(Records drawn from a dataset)
· · · ·
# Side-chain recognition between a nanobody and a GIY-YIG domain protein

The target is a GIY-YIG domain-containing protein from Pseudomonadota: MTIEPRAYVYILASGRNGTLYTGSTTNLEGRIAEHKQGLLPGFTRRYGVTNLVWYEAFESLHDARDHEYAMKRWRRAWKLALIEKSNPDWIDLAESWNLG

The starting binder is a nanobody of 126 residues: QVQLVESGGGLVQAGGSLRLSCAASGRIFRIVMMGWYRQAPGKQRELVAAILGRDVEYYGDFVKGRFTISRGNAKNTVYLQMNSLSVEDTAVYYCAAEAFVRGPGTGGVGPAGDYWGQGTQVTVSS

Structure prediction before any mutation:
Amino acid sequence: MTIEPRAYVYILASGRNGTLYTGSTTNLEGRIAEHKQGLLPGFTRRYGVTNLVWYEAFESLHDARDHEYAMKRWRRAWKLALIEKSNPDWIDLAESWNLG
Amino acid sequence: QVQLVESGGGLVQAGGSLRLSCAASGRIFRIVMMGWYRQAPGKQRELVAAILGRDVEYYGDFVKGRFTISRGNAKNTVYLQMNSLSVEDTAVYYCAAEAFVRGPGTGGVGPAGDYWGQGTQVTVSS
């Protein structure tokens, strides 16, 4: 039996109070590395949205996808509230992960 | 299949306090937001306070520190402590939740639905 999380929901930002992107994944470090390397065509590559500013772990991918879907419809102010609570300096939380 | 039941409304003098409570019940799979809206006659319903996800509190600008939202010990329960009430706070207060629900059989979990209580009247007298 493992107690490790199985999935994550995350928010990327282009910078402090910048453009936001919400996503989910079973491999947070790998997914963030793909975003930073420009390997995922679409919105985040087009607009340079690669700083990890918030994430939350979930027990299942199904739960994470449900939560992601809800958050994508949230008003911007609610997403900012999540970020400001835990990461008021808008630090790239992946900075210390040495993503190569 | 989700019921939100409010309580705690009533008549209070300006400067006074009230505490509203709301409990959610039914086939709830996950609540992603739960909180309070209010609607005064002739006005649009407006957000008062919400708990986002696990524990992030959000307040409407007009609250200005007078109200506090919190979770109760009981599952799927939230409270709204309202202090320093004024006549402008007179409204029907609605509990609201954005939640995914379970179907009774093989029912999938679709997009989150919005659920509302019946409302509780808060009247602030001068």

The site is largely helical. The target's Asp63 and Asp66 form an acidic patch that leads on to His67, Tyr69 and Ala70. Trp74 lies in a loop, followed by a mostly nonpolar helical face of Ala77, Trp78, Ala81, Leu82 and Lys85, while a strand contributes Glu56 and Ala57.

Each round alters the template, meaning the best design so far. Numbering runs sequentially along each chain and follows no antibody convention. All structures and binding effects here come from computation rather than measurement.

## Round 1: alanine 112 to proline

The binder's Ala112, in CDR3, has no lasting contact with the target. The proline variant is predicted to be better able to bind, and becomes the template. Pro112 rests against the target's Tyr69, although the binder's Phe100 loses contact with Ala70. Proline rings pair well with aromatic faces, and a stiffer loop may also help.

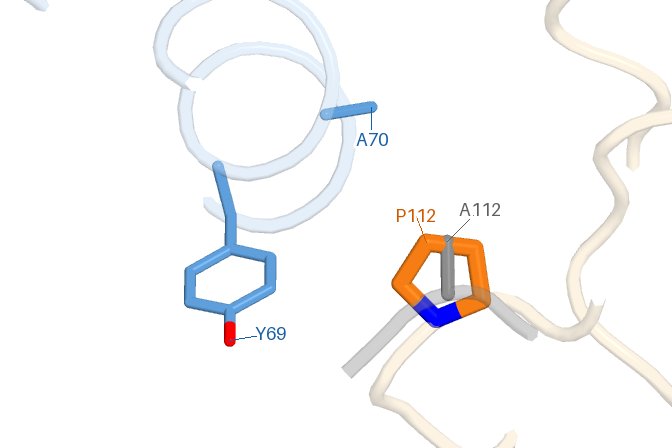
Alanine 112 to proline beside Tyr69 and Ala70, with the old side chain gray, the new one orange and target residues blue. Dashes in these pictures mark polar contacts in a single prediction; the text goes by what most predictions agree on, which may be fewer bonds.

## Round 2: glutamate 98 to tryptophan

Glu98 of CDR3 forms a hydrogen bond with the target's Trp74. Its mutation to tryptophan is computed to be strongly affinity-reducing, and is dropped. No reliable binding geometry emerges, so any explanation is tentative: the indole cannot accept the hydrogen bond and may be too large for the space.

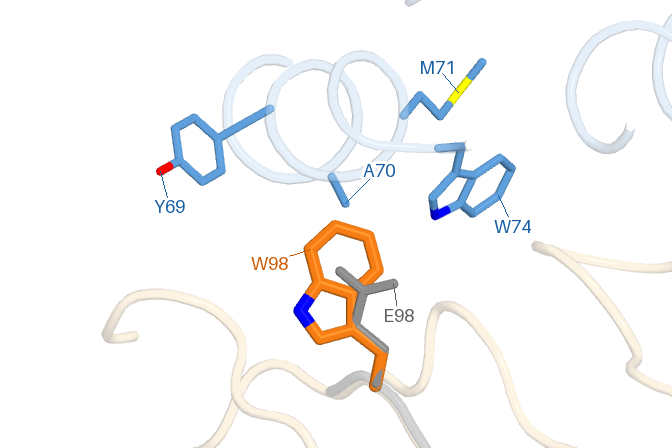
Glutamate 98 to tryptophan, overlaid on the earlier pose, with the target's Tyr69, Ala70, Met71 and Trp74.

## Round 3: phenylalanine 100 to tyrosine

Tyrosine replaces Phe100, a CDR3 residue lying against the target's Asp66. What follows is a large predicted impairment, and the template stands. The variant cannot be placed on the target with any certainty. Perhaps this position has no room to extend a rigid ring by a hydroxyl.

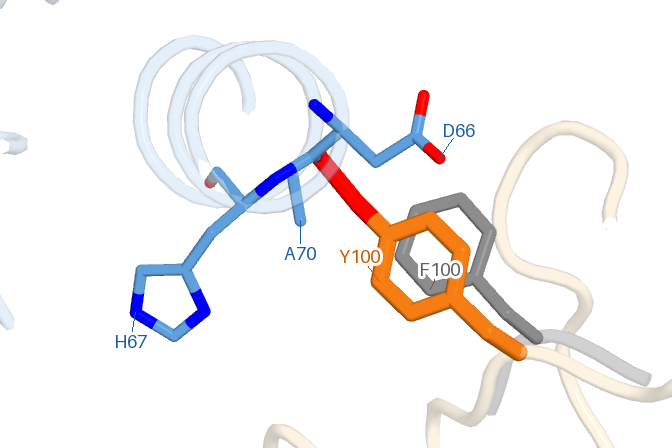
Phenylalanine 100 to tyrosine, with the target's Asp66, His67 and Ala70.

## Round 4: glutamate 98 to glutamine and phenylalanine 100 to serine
· · · ·
Throughout the records above, find the lines in which the word "MTIEPRAYVYILASGRNGTLYTGSTTNLEGRIAEHKQGLLPGFTRRYGVTNLVWYEAFESLHDARDHEYAMKRWRRAWKLALIEKSNPDWIDLAESWNLG" appears and return them.

▶ [Response area]
The target is a GIY-YIG domain-containing protein from Pseudomonadota: MTIEPRAYVYILASGRNGTLYTGSTTNLEGRIAEHKQGLLPGFTRRYGVTNLVWYEAFESLHDARDHEYAMKRWRRAWKLALIEKSNPDWIDLAESWNLG
Amino acid sequence: MTIEPRAYVYILASGRNGTLYTGSTTNLEGRIAEHKQGLLPGFTRRYGVTNLVWYEAFESLHDARDHEYAMKRWRRAWKLALIEKSNPDWIDLAESWNLG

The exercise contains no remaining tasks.